═══ TASK MATERIAL ═══
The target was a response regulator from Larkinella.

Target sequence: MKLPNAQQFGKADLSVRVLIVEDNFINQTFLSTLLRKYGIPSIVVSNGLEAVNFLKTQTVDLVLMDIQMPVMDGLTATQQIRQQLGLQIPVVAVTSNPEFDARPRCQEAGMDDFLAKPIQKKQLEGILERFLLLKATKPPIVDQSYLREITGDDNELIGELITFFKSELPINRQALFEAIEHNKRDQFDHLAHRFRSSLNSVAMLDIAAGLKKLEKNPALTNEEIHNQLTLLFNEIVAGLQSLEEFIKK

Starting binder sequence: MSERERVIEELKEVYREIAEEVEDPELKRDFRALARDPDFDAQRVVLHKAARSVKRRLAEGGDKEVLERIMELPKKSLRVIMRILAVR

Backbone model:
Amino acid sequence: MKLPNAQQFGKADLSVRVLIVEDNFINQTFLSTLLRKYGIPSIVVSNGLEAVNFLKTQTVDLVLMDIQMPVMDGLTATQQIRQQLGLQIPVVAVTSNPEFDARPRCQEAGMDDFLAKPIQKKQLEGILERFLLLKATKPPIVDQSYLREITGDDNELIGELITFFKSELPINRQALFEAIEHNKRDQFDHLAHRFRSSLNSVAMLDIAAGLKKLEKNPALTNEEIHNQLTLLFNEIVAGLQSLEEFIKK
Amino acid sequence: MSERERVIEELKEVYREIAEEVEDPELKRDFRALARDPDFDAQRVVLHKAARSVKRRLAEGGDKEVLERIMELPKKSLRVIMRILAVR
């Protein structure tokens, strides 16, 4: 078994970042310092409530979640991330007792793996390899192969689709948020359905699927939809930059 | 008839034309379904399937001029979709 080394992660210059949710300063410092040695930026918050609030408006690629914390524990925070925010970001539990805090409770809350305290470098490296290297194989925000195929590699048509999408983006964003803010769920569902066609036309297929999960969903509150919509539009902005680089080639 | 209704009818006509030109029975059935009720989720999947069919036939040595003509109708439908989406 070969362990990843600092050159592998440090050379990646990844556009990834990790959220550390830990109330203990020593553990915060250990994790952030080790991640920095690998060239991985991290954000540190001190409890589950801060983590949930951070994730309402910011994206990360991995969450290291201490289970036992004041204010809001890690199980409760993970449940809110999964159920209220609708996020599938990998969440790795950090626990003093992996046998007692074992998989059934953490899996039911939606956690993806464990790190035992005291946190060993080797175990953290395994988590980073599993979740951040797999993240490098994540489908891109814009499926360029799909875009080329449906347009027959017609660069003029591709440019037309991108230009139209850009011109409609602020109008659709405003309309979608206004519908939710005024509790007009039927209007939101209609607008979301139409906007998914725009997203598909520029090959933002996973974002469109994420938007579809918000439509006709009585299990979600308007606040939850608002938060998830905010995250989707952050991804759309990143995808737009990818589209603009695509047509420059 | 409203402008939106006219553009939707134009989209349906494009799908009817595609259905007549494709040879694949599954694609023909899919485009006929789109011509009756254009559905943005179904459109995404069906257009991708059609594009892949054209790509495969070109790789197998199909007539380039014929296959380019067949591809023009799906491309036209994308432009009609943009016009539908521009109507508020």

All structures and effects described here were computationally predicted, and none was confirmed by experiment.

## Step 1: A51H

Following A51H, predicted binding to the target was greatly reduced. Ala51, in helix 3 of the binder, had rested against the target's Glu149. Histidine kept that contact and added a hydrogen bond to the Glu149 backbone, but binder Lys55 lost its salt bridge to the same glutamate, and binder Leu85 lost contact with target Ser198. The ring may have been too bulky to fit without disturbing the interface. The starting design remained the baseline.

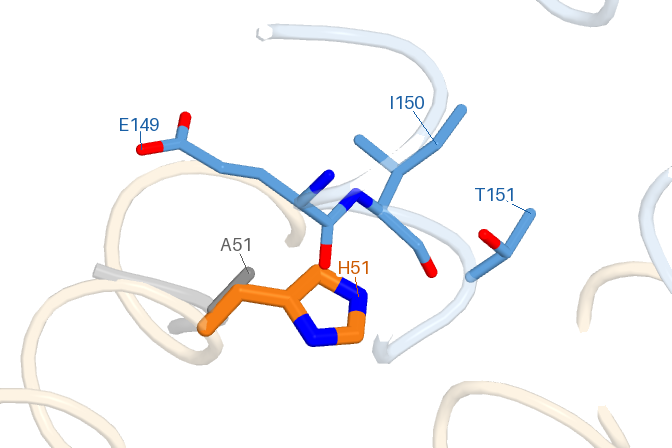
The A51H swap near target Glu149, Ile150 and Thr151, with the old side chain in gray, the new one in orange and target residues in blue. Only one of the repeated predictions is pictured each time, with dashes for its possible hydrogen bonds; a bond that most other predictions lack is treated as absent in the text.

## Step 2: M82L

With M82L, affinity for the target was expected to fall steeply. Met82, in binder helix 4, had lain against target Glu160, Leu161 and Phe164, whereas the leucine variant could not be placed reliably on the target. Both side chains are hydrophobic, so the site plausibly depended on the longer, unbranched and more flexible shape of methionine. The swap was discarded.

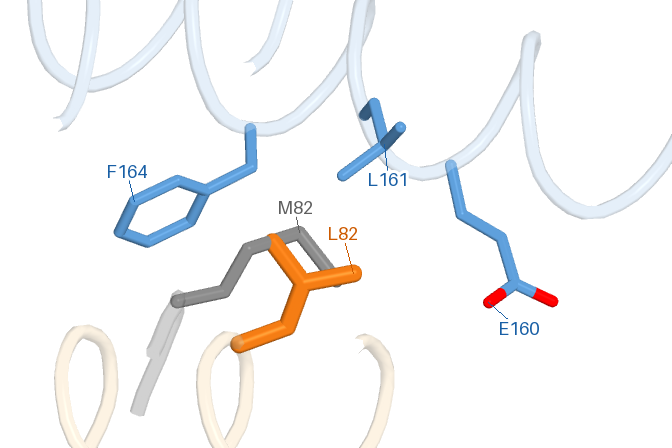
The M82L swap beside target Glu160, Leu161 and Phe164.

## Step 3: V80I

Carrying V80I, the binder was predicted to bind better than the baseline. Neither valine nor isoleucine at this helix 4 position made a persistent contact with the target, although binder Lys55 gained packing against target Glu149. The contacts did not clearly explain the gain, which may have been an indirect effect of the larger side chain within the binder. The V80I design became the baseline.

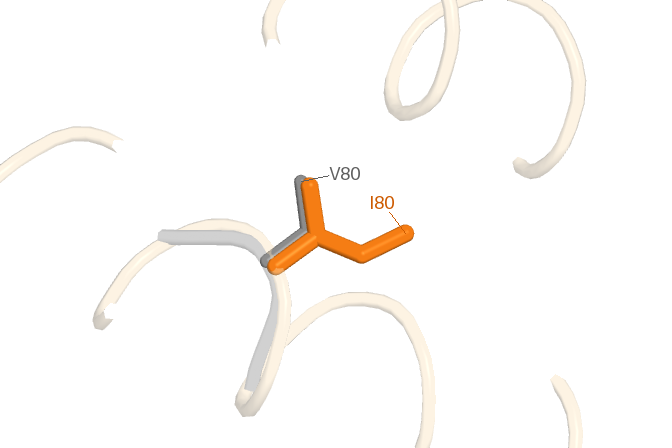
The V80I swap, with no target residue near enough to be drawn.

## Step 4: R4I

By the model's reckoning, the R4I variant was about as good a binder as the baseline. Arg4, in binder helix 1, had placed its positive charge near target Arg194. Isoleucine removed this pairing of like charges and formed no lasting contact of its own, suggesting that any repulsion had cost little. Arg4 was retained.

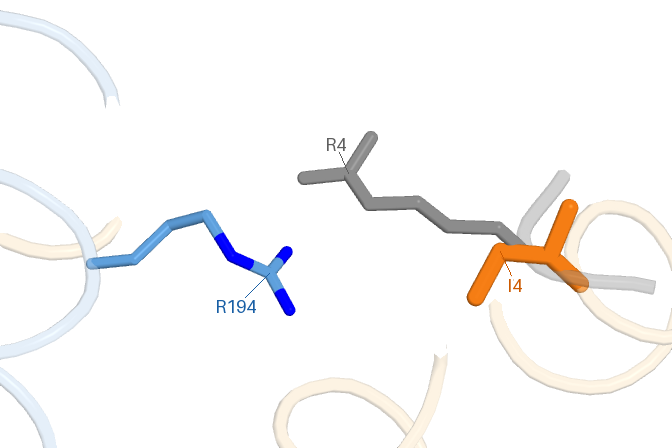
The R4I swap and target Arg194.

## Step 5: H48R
═══
EXERCISE AIM: The records above are to be restated exactly, with all pictures omitted.

EXERCISE RESULT:
The target was a response regulator from Larkinella.

Target sequence: MKLPNAQQFGKADLSVRVLIVEDNFINQTFLSTLLRKYGIPSIVVSNGLEAVNFLKTQTVDLVLMDIQMPVMDGLTATQQIRQQLGLQIPVVAVTSNPEFDARPRCQEAGMDDFLAKPIQKKQLEGILERFLLLKATKPPIVDQSYLREITGDDNELIGELITFFKSELPINRQALFEAIEHNKRDQFDHLAHRFRSSLNSVAMLDIAAGLKKLEKNPALTNEEIHNQLTLLFNEIVAGLQSLEEFIKK

Starting binder sequence: MSERERVIEELKEVYREIAEEVEDPELKRDFRALARDPDFDAQRVVLHKAARSVKRRLAEGGDKEVLERIMELPKKSLRVIMRILAVR

Backbone model:
Amino acid sequence: MKLPNAQQFGKADLSVRVLIVEDNFINQTFLSTLLRKYGIPSIVVSNGLEAVNFLKTQTVDLVLMDIQMPVMDGLTATQQIRQQLGLQIPVVAVTSNPEFDARPRCQEAGMDDFLAKPIQKKQLEGILERFLLLKATKPPIVDQSYLREITGDDNELIGELITFFKSELPINRQALFEAIEHNKRDQFDHLAHRFRSSLNSVAMLDIAAGLKKLEKNPALTNEEIHNQLTLLFNEIVAGLQSLEEFIKK
Amino acid sequence: MSERERVIEELKEVYREIAEEVEDPELKRDFRALARDPDFDAQRVVLHKAARSVKRRLAEGGDKEVLERIMELPKKSLRVIMRILAVR
């Protein structure tokens, strides 16, 4: 078994970042310092409530979640991330007792793996390899192969689709948020359905699927939809930059 | 008839034309379904399937001029979709 080394992660210059949710300063410092040695930026918050609030408006690629914390524990925070925010970001539990805090409770809350305290470098490296290297194989925000195929590699048509999408983006964003803010769920569902066609036309297929999960969903509150919509539009902005680089080639 | 209704009818006509030109029975059935009720989720999947069919036939040595003509109708439908989406 070969362990990843600092050159592998440090050379990646990844556009990834990790959220550390830990109330203990020593553990915060250990994790952030080790991640920095690998060239991985991290954000540190001190409890589950801060983590949930951070994730309402910011994206990360991995969450290291201490289970036992004041204010809001890690199980409760993970449940809110999964159920209220609708996020599938990998969440790795950090626990003093992996046998007692074992998989059934953490899996039911939606956690993806464990790190035992005291946190060993080797175990953290395994988590980073599993979740951040797999993240490098994540489908891109814009499926360029799909875009080329449906347009027959017609660069003029591709440019037309991108230009139209850009011109409609602020109008659709405003309309979608206004519908939710005024509790007009039927209007939101209609607008979301139409906007998914725009997203598909520029090959933002996973974002469109994420938007579809918000439509006709009585299990979600308007606040939850608002938060998830905010995250989707952050991804759309990143995808737009990818589209603009695509047509420059 | 409203402008939106006219553009939707134009989209349906494009799908009817595609259905007549494709040879694949599954694609023909899919485009006929789109011509009756254009559905943005179904459109995404069906257009991708059609594009892949054209790509495969070109790789197998199909007539380039014929296959380019067949591809023009799906491309036209994308432009009609943009016009539908521009109507508020």

All structures and effects described here were computationally predicted, and none was confirmed by experiment.

## Step 1: A51H

Following A51H, predicted binding to the target was greatly reduced. Ala51, in helix 3 of the binder, had rested against the target's Glu149. Histidine kept that contact and added a hydrogen bond to the Glu149 backbone, but binder Lys55 lost its salt bridge to the same glutamate, and binder Leu85 lost contact with target Ser198. The ring may have been too bulky to fit without disturbing the interface. The starting design remained the baseline.

The A51H swap near target Glu149, Ile150 and Thr151, with the old side chain in gray, the new one in orange and target residues in blue. Only one of the repeated predictions is pictured each time, with dashes for its possible hydrogen bonds; a bond that most other predictions lack is treated as absent in the text.

## Step 2: M82L

With M82L, affinity for the target was expected to fall steeply. Met82, in binder helix 4, had lain against target Glu160, Leu161 and Phe164, whereas the leucine variant could not be placed reliably on the target. Both side chains are hydrophobic, so the site plausibly depended on the longer, unbranched and more flexible shape of methionine. The swap was discarded.

The M82L swap beside target Glu160, Leu161 and Phe164.

## Step 3: V80I

Carrying V80I, the binder was predicted to bind better than the baseline. Neither valine nor isoleucine at this helix 4 position made a persistent contact with the target, although binder Lys55 gained packing against target Glu149. The contacts did not clearly explain the gain, which may have been an indirect effect of the larger side chain within the binder. The V80I design became the baseline.

The V80I swap, with no target residue near enough to be drawn.

## Step 4: R4I

By the model's reckoning, the R4I variant was about as good a binder as the baseline. Arg4, in binder helix 1, had placed its positive charge near target Arg194. Isoleucine removed this pairing of like charges and formed no lasting contact of its own, suggesting that any repulsion had cost little. Arg4 was retained.

The R4I swap and target Arg194.

## Step 5: H48R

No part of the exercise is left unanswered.